#### MATERIAL TO PROCESS ####

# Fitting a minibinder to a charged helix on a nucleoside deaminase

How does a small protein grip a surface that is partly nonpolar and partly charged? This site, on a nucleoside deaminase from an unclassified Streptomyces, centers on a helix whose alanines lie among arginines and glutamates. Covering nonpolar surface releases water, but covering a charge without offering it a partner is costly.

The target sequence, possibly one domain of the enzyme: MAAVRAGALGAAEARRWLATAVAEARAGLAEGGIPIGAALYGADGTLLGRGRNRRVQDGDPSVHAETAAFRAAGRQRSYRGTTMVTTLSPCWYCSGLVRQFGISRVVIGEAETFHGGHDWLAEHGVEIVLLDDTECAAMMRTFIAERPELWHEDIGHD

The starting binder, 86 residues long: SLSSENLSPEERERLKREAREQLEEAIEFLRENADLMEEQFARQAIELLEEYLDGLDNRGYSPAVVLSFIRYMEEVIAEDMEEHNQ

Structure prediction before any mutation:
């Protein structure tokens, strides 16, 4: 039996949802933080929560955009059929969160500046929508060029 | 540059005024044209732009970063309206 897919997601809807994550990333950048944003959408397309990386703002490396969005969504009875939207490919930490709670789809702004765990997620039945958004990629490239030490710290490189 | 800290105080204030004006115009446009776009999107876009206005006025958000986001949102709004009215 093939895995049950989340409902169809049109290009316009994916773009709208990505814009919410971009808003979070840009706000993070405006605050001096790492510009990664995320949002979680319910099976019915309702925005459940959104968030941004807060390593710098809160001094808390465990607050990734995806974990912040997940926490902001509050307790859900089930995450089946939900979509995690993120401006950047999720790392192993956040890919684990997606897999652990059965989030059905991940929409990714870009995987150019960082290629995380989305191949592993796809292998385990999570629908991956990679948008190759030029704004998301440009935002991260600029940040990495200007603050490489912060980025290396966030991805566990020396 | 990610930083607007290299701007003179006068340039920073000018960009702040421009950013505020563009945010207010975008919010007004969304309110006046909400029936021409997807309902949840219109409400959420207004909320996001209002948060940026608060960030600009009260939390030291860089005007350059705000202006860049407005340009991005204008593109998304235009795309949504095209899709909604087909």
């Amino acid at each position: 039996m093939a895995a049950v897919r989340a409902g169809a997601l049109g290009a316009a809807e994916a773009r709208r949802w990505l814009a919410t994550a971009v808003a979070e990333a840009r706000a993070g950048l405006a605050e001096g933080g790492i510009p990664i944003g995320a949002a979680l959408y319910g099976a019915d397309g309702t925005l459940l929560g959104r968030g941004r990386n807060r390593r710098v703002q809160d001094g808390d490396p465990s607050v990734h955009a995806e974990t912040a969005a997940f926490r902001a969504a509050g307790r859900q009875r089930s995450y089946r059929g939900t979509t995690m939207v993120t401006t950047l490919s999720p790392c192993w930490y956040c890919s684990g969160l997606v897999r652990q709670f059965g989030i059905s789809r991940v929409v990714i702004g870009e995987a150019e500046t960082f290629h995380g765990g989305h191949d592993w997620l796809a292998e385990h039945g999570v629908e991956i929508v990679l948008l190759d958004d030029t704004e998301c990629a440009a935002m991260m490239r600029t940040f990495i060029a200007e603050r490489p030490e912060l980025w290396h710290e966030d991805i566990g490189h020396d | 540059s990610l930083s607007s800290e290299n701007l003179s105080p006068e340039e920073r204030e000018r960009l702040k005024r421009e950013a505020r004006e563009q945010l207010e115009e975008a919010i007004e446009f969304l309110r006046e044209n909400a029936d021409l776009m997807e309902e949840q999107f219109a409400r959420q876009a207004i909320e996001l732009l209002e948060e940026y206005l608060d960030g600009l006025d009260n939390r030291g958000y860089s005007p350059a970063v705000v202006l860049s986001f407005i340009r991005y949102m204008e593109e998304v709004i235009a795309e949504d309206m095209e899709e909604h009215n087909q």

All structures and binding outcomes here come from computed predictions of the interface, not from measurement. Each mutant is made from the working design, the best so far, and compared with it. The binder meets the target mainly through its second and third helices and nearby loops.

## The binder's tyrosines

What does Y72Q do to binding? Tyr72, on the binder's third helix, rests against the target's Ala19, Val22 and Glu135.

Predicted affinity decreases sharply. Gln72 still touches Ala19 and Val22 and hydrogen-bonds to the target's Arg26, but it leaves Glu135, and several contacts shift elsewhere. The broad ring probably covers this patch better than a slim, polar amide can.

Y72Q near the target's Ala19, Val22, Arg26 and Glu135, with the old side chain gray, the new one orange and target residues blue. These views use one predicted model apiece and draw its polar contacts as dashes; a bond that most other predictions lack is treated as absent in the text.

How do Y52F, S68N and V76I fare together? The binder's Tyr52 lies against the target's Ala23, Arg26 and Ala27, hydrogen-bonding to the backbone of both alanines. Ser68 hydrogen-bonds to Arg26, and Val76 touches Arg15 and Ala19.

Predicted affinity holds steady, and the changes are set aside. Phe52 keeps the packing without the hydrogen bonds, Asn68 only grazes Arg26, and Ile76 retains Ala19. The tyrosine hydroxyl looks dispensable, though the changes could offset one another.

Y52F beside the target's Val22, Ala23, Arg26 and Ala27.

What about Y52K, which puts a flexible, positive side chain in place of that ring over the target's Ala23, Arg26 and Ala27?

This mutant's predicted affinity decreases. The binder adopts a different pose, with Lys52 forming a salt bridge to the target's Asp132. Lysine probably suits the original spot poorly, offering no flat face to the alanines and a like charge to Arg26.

####
#### MATERIAL TO PROCESS ####

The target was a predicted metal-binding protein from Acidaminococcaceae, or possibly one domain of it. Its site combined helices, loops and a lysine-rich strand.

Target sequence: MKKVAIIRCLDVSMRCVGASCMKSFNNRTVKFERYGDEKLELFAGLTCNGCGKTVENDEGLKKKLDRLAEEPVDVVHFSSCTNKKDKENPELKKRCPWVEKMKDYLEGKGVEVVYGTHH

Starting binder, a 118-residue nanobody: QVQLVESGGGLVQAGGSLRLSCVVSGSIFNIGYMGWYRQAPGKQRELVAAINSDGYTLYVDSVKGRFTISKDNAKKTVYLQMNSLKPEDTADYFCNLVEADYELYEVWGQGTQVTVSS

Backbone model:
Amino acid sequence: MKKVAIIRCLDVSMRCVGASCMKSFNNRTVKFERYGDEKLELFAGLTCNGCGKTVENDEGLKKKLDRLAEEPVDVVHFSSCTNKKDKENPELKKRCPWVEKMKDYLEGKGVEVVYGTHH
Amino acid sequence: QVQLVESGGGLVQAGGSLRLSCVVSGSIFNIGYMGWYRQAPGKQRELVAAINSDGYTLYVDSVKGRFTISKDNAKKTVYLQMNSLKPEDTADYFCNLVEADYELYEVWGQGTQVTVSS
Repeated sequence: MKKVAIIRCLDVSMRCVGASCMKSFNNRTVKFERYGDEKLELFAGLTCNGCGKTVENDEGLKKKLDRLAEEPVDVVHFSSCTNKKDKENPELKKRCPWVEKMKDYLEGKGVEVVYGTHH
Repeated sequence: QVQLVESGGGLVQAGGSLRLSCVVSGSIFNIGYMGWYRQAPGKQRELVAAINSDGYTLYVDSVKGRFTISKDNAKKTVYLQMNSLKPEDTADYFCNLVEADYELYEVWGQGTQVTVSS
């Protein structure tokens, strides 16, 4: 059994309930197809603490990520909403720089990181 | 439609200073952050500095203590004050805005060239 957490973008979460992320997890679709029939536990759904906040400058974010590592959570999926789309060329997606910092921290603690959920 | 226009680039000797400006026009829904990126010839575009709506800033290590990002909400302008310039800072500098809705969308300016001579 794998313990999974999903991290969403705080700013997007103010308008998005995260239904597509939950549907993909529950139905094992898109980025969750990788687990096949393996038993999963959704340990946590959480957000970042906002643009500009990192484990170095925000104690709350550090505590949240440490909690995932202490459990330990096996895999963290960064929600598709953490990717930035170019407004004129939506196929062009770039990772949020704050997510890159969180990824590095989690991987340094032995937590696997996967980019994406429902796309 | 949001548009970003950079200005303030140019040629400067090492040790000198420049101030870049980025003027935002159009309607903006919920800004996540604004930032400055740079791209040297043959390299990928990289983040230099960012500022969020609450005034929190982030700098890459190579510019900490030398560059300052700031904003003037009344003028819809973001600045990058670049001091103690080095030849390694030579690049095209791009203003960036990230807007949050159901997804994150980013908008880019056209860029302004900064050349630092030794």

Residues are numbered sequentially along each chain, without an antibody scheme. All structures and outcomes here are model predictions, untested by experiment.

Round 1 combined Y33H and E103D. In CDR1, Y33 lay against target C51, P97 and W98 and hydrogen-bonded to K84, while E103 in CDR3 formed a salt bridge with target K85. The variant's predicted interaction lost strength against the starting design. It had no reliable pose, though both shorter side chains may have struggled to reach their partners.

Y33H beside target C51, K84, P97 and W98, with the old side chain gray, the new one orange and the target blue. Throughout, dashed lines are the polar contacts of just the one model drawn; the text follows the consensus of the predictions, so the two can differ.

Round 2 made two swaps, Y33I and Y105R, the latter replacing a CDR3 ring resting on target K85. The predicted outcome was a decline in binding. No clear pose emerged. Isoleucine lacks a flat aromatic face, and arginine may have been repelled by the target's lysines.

####

PROBLEM TO WORK ON — Could you retype exactly the lines above, starting at the line that contains "# Fitting a" and ending at the line that contains "Structure prediction before", and nothing more?

ANSWER TO THE PROBLEM —
# Fitting a minibinder to a charged helix on a nucleoside deaminase

How does a small protein grip a surface that is partly nonpolar and partly charged? This site, on a nucleoside deaminase from an unclassified Streptomyces, centers on a helix whose alanines lie among arginines and glutamates. Covering nonpolar surface releases water, but covering a charge without offering it a partner is costly.

The target sequence, possibly one domain of the enzyme: MAAVRAGALGAAEARRWLATAVAEARAGLAEGGIPIGAALYGADGTLLGRGRNRRVQDGDPSVHAETAAFRAAGRQRSYRGTTMVTTLSPCWYCSGLVRQFGISRVVIGEAETFHGGHDWLAEHGVEIVLLDDTECAAMMRTFIAERPELWHEDIGHD

The starting binder, 86 residues long: SLSSENLSPEERERLKREAREQLEEAIEFLRENADLMEEQFARQAIELLEEYLDGLDNRGYSPAVVLSFIRYMEEVIAEDMEEHNQ

Structure prediction before any mutation:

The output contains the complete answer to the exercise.